London Financial, January 2, 2001
by Thomas Homer-Dixon

In the last century, our population on this planet has quadrupled, and most of us now live in cities. At the same time, new technologies – from antibiotics to jet planes to the internet – have vastly extended our power as individuals, groups, and societies. They allow us to live longer and healthier; produce more stuff; travel farther and faster; control the world around us more completely; and send more information to more people, faster, over greater distances.

Together, these changes have sharply raised the density, intensity, and pace of our interactions. Our social and economic systems now have many more entities – including people, organizations, corporations, and technologies – and these entities have more links to each other. They also pass more materials, energy, and information among themselves more quickly than ever before.

When things happen faster, in greater numbers, and with greater interactive complexity, we need more ingenuity to make the right decisions at the right time – that is, we need a greater flow of practical ideas to solve our technical and social problems. But sometimes we can’t supply enough ingenuity to meet this soaring need. There is, if you like, an ingenuity gap.

Nearly every statistic that gauges the degree of connectivity among human beings or the movement of things, people, and information shows exponential growth. In the mid-1980s, the whole world contained a few thousand host computers for the Internet; by 1999, the number had soared to nearly 50 million.  In 1977, about $18 billion worth of foreign exchange was traded every day in the world’s financial markets; today the figure is $1.5 trillion a nearly one hundred-fold increase in less that twenty-five years. Between 1960 and 2000, a period during which the planet’s population doubled, worldwide traffic volume – that is, the total number of kilometres travelled by people in cars, buses, trains, and plans – increased more than five times; and between 1950 and 1988, worldwide volume of air transport alone increased almost one hundred times.

This steep and seemingly endless rise in our connectivity and kinetic activity generally makes the social and economic systems we depend on more tightly coupled, synergistic, and likely to exhibit abrupt and unexpected changes in their behavior – or nonlinearities as specialists call them. We saw a good example in 1997 and 1998, when the international financial system, triggered by events in Asia, flipped back and forth between stable and chaotic modes. The system’s innumerable components – including banks, trading houses, corporations, and governments – interacted intensely to produce vicious circles and sharp surprises. Lightning-fast computer and communication technologies and round-the-clock, round-the-world trading gave the system little slack to absorb errors or sudden shocks. A relatively small event – the devaluation of a minor currency or a corporate bankruptcy in Hong Kong – produced cascades of repercussions. Rapid-fire crises blind-sided financial managers and policymakers. Rumors, misinterpretations, errors, and lies tore across the planet, causing wild market swings before they were corrected.

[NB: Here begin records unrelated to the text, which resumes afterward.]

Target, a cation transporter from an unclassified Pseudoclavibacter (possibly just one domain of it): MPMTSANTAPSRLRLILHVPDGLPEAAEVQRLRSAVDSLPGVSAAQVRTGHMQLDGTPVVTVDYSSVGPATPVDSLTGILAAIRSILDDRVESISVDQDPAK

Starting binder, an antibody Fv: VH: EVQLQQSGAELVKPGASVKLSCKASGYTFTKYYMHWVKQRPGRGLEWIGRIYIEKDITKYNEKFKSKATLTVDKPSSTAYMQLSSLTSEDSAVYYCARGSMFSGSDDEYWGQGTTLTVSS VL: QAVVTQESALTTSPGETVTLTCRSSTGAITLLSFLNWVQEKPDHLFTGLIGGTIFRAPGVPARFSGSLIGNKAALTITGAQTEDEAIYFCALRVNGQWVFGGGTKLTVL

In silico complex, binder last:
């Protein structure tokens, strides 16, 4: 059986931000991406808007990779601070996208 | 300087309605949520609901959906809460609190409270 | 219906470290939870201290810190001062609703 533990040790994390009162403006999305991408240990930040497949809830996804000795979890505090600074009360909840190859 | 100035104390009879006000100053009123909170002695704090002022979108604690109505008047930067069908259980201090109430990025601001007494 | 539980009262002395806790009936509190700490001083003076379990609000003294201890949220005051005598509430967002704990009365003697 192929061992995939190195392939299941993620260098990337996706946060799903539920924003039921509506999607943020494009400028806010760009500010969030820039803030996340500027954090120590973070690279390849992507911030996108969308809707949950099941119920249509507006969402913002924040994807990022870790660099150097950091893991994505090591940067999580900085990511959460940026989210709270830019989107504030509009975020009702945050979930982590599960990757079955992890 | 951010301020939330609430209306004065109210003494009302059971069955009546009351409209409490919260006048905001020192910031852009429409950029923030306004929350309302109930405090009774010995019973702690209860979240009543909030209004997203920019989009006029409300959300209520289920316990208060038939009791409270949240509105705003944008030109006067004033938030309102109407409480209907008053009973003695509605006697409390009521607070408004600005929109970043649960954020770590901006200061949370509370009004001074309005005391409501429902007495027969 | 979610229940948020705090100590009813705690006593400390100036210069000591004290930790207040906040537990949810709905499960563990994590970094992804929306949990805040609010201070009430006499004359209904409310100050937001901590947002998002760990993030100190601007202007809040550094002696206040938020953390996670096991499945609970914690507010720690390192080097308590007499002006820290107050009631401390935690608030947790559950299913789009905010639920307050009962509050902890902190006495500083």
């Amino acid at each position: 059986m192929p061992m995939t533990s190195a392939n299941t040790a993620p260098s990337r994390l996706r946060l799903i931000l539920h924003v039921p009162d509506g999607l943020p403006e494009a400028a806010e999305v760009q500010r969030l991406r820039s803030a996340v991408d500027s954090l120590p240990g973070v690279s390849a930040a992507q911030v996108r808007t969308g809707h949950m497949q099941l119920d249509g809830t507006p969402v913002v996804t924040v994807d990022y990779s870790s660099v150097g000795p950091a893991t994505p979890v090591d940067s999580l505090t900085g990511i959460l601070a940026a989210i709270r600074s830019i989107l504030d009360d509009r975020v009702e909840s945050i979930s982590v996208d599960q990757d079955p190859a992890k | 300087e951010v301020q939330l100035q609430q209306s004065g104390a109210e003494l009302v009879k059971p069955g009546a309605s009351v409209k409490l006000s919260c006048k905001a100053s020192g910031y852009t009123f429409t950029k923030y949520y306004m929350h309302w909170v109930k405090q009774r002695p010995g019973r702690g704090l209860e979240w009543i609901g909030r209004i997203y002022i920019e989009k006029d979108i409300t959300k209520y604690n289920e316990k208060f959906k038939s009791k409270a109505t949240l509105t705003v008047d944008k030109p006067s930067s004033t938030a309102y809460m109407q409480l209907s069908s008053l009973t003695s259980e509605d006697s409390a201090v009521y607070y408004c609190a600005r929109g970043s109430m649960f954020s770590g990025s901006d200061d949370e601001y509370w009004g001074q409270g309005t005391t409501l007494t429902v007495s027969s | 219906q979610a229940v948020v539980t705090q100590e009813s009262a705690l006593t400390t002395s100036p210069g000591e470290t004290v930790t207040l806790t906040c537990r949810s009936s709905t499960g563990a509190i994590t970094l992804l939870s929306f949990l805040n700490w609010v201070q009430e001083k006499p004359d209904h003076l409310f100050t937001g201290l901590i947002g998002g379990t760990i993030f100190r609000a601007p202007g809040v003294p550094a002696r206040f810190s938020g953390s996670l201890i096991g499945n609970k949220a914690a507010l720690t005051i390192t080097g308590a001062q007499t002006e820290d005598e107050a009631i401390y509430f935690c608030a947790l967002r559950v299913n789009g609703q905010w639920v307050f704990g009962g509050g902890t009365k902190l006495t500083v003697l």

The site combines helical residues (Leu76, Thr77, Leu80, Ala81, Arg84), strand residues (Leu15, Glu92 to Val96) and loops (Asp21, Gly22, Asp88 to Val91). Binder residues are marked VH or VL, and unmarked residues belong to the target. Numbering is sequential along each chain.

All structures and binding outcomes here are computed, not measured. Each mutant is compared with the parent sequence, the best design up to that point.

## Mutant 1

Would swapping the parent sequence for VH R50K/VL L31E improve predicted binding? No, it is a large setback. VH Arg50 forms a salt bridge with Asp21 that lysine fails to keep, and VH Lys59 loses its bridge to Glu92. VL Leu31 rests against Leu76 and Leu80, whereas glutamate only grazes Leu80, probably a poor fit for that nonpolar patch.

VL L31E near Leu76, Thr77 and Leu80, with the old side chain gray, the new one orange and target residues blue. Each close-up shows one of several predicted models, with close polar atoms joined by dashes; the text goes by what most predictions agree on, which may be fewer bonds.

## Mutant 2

Technology-driven changes in the complexity and speed of financial transactions have surged ahead of our capacity to manage these transactions. Yet as the people charged with overseeing the international economic system (in central banks, the IMF, and the like) try to catch up, they find themselves profoundly handicapped: current economic theories do not give them an accurate understanding of the system’s nonlinear and often chaotic behavior, and key data on countries’ economic performance are often poor or nonexistent. Most fundamentally, the skyrocketing complexity and speed of financial events can exceed the cognitive ability of system managers.

In the face of cognitive overload, financial managers and policymakers increasingly rely on automated procedures and on consultants with narrow technical expertise.  And in the absence of strong economic theories and data, facile nostrums and fads – such as crude monetarism – become received wisdom. Confronted with rapid and confusing changes, managers and policymakers cling to this wisdom. Hardly surprisingly, it usually supports the short-term interests of powerful economic elites.

Such trends are visible non only in the world of finance and business, but also in practically every domain of human activity – be it economic, technological, political, or ecological. From the greater speed of the  international financial system, to the rapid invention of new technologies like micro-robots and genetically modified food, to our soaring emissions of carbon dioxide into Earth’s atmosphere, we seem to have our collective foot slammed down on the world’s accelerator pedal. It’s time to think creatively about how we can slow things down, how we can ease up a bit on that accelerator pedal.

Some skeptics might respond that people have always perceived they lived on the cusp of chaos, but in the end they’ve usually managed well by marshaling their ingenuity and courage. But today’s world is fundamentally different from the past. The complexity and speed of our social and technological systems are unlike anything we’ve seen before, and these factors are now pushing against the upper limits of the human brain’s abilities. Ecologically, for the first time in history, we are moving materials, producing energy, and generating waste on a scale that rivals nature itself.

If we don’t slow things down – if we allow the complexity and speed of the systems we’ve created to go on increasing unchecked, and if we continue to perturb the deepest dynamics of our planet’s ecosystems – these systems will sometimes fail catastrophically. In other words, nonlinearities will simplify and slow down things for us, whether we like it or not.